(Data items)
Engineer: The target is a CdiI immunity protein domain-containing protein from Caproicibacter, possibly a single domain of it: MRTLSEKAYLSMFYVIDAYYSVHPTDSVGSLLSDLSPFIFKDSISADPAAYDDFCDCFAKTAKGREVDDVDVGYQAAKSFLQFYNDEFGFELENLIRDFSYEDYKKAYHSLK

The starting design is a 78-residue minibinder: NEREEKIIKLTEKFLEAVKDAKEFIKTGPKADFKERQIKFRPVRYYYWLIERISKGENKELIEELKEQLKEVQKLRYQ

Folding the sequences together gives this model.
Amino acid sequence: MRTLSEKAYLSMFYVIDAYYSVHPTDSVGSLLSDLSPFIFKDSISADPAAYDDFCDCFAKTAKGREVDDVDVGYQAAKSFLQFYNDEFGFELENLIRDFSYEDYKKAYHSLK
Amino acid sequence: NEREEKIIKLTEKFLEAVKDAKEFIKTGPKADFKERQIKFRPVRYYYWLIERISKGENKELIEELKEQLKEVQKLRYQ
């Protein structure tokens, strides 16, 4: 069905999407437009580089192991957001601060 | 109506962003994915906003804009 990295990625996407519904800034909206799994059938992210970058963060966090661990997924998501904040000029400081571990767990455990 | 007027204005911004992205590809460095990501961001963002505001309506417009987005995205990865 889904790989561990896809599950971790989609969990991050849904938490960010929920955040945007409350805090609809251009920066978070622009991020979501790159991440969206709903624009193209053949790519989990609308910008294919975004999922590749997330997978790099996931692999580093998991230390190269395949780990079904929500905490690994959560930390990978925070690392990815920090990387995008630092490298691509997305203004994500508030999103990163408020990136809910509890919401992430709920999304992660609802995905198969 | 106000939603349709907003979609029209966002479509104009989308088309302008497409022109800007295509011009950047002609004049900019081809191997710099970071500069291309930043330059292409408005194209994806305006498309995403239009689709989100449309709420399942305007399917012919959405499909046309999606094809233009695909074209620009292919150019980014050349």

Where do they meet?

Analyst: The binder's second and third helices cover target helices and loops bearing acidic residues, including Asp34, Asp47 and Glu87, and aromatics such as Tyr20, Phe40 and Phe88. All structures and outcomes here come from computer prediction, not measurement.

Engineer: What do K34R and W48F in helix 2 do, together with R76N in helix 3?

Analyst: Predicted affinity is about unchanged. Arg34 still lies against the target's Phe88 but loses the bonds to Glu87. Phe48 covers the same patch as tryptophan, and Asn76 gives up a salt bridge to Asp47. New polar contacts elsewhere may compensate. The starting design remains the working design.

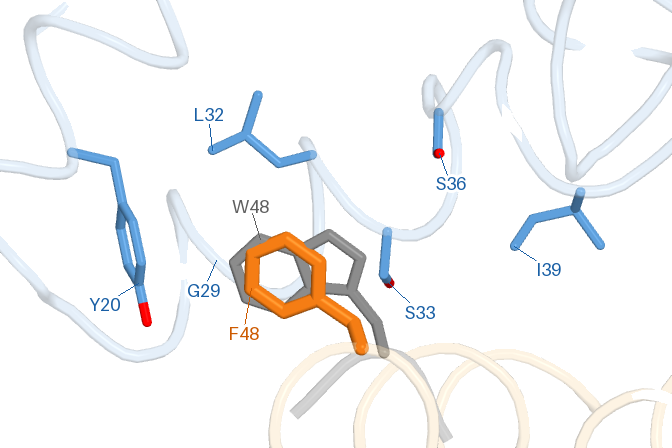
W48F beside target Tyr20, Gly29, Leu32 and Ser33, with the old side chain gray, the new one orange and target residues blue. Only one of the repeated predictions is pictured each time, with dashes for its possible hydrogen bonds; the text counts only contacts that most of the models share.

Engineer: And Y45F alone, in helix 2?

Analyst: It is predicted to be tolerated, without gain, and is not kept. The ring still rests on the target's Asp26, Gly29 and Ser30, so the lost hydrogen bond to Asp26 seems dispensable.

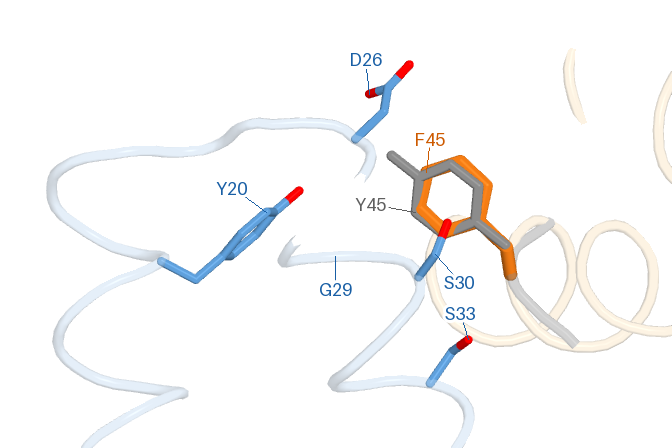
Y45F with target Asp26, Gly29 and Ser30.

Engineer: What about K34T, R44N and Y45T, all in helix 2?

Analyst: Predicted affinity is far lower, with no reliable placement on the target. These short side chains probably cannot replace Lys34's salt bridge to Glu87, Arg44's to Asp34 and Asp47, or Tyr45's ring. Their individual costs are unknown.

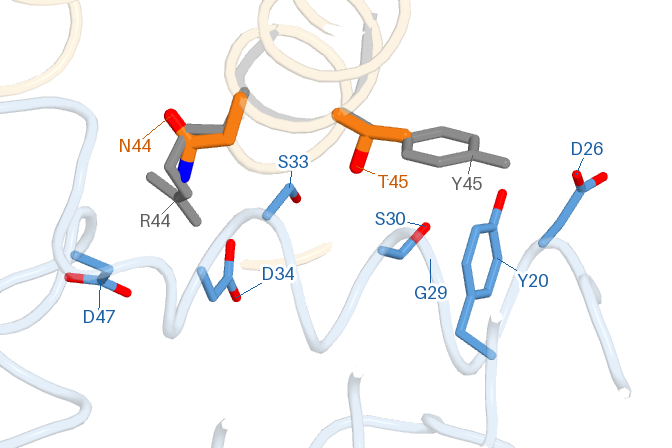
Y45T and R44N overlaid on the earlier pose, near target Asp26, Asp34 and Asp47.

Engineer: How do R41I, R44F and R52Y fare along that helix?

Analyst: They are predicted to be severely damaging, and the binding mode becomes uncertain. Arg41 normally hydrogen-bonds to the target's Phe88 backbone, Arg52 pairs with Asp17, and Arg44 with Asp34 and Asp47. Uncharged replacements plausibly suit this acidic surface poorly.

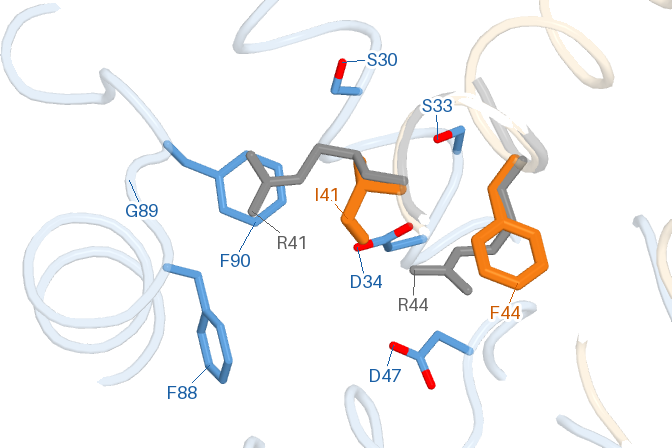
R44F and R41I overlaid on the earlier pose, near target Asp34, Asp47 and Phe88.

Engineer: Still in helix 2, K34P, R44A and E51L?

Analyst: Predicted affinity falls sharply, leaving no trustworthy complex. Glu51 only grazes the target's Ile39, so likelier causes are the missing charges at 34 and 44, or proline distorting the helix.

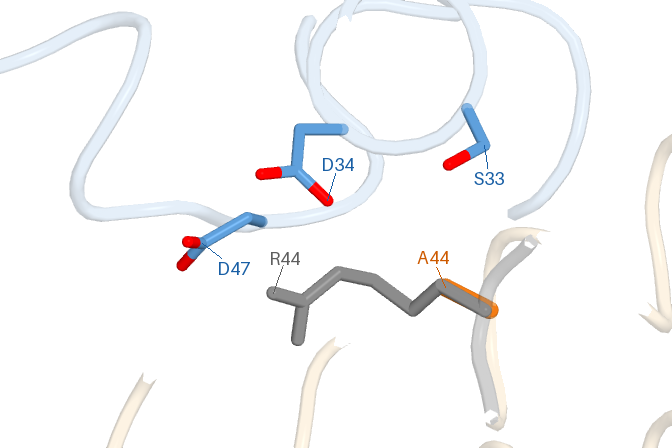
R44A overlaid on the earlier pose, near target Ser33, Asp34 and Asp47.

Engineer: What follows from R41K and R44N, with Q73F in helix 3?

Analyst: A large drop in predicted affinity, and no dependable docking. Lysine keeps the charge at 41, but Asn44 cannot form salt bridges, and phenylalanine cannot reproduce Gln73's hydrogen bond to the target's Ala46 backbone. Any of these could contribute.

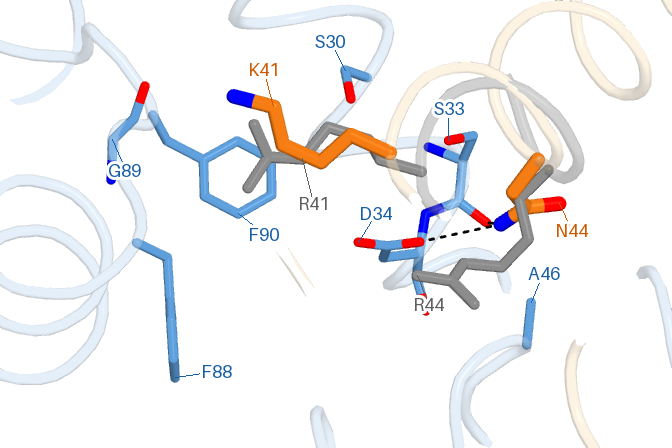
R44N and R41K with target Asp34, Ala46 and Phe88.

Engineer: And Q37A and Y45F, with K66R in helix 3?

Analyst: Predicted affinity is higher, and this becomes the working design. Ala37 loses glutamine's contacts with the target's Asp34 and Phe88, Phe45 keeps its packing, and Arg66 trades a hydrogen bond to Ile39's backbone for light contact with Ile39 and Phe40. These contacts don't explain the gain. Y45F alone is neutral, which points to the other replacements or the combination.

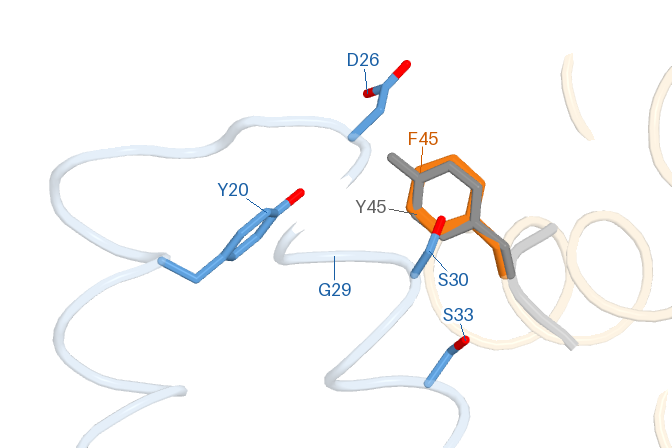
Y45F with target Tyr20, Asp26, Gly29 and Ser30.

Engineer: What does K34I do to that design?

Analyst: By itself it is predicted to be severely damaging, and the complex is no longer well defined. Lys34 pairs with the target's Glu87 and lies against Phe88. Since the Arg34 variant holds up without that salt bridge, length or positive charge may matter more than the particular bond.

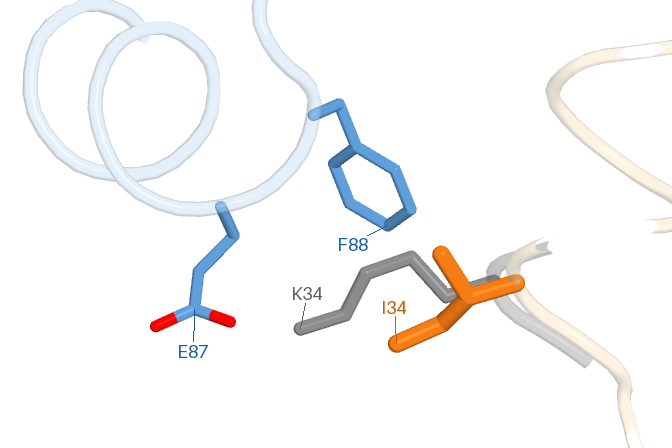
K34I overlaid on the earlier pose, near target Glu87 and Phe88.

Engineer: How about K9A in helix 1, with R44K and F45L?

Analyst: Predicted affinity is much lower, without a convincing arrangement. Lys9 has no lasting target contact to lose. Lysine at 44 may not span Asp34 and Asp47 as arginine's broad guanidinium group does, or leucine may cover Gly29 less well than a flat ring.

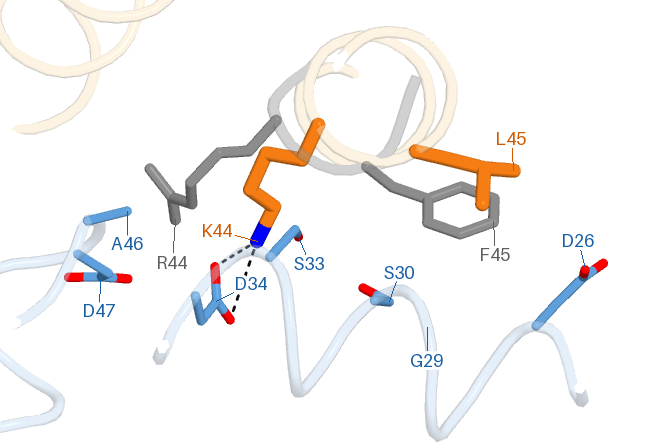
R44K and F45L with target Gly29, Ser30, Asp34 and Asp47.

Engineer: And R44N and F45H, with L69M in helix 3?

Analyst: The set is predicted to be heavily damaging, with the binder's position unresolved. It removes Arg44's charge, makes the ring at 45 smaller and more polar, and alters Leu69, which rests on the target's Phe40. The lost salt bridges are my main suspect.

The task
Number of lines above that include "NEREEKIIKLTEKFLEAVKDAKEFIKTGPKADFKERQIKFRPVRYYYWLIERISKGENKELIEELKEQLKEVQKLRYQ": state it and nothing else.

Response area
2